Le leader national du PP et candidat au poste de premier ministre, Alberto Nunez Feijoo, a soutenu les préoccupations de M. Ayuso au sujet de l'impôt, affirmant qu'il inciterait les investisseurs à s'installer au Portugal.

Le principal rival électoral de M. Ayuso, le candidat socialiste Juan Lobato, souhaite rendre l'impôt sur la fortune permanent dans le cadre d'une réforme plus large visant à réduire les impôts des familles de la classe moyenne.

CONTESTATIONS JURIDIQUES

Une soixantaine de familles possédant des entreprises à Madrid ont uni leurs forces pour contester la loi. Elles affirment qu'elle est confiscatoire et qu'elle viole l'autonomie du gouvernement régional, selon un projet d'avocat pour l'appel vu par Reuters. Le ministre des finances de Madrid, Javier Fernandez-Lasquetty, a déclaré qu'il s'attendait à ce que des milliers d'autres personnes intentent des actions en justice.

Le ministère espagnol du budget a déclaré qu'il avait respecté toutes les exigences légales.

Trois sources de conseil en gestion de patrimoine et M. Fernandez-Lasquetty ont déclaré que les family offices et les fonds d'investissement d'Amérique latine reconsidéraient leurs projets d'ouverture de succursales à Madrid.

L'Espagne est le seul pays de l'Union européenne à appliquer un impôt sur les fortunes mondiales. Dans les années 1990, une douzaine de grandes économies avaient mis en place des impôts sur la fortune, mais la plupart ont été abrogés en raison de craintes de fuite des capitaux ou parce que les recettes n'étaient pas aussi élevées qu'on l'espérait en raison de lacunes.

La Suisse et la Norvège appliquent encore des taxes modestes sur la différence entre les actifs et les passifs d'un individu. En 2021, la Belgique a introduit une petite taxe sur les comptes d'investissement de plus d'un million d'euros. La France a abandonné son impôt sur la fortune en 2017, mais a maintenu un prélèvement sur les biens immobiliers d'une valeur supérieure à 1,3 million d'euros.

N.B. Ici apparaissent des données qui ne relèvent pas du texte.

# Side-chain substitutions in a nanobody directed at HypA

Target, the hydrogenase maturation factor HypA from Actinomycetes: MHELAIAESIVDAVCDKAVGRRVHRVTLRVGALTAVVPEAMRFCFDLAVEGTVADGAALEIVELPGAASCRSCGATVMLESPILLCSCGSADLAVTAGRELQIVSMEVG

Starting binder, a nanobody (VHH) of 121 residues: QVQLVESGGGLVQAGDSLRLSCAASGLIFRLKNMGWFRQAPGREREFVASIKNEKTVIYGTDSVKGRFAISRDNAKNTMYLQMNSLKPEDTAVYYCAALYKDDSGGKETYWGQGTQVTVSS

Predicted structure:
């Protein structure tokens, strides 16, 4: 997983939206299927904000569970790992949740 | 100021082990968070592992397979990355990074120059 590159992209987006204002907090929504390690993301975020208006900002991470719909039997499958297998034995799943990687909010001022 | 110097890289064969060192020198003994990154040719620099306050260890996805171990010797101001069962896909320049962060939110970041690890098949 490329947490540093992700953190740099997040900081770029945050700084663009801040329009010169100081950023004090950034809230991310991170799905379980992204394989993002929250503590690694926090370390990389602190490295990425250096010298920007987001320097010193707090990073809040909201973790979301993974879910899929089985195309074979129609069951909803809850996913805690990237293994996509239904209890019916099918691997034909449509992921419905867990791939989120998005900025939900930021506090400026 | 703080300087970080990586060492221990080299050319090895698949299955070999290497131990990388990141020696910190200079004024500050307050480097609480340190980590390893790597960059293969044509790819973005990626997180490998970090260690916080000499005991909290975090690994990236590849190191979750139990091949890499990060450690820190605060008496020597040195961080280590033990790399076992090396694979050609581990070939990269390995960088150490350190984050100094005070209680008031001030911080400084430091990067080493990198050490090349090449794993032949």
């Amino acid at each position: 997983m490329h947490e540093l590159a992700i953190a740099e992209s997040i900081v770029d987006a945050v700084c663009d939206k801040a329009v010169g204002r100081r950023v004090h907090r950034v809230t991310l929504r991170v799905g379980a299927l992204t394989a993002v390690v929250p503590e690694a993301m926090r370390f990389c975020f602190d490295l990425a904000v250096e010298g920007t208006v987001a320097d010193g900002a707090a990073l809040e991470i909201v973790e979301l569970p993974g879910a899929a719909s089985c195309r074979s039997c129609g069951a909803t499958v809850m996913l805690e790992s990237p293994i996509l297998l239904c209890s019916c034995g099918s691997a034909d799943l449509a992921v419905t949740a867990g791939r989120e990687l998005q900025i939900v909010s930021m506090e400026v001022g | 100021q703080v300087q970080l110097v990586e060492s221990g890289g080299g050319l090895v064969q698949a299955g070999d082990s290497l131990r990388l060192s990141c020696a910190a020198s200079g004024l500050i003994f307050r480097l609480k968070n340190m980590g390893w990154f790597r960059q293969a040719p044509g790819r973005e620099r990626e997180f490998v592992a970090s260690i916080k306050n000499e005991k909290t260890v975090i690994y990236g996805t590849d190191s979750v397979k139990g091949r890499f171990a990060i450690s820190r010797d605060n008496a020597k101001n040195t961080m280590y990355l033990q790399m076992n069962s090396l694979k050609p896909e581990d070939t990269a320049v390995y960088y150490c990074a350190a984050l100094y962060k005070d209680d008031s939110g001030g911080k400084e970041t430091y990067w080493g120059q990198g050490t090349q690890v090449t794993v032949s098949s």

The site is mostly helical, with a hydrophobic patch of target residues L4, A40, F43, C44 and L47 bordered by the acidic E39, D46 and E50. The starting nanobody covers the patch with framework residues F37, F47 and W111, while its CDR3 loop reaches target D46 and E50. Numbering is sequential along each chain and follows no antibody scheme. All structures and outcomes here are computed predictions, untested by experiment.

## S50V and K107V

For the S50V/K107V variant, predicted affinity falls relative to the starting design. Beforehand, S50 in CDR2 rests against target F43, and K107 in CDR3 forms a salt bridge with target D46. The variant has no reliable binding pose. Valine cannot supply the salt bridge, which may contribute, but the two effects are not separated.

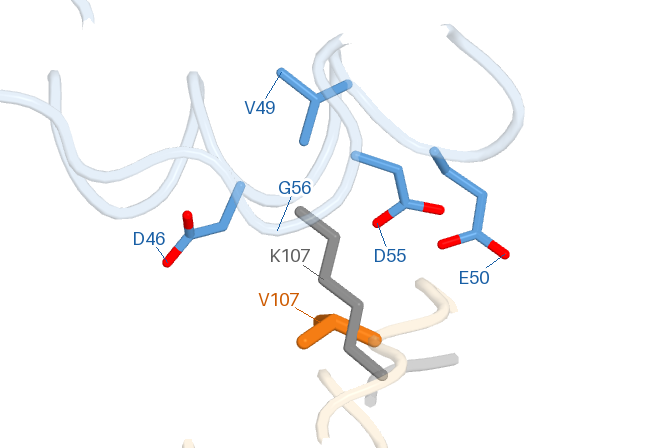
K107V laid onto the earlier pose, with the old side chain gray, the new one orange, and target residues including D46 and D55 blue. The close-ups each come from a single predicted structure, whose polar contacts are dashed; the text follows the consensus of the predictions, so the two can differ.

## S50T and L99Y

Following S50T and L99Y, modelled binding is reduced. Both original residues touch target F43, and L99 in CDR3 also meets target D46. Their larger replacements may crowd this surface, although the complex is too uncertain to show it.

Aucun autre pays européen ne propose de prélèvement similaire, même si l'Argentine en appliquera un cette année et que le Venezuela envisage également d'en instaurer un.

L'Espagne espère collecter 1,5 milliard d'euros grâce à cette taxe. Le gouvernement de Madrid répond que la ville perdra 1,2 milliard d'euros d'investissements étrangers cette année. Javier Martin, conseiller fiscal, a déclaré que les plus hauts revenus de Madrid payaient déjà 52 % d'impôts sur leurs revenus annuels.

M. Varsavsky, 62 ans, estime que ce prélèvement est une taxe sur son épargne. Il envisage de prendre sa retraite au cours de la prochaine décennie, mais peut-être pas en Espagne.

"Rester dans un pays qui prélève 2,75 % de votre épargne chaque année serait un suicide économique", a-t-il déclaré.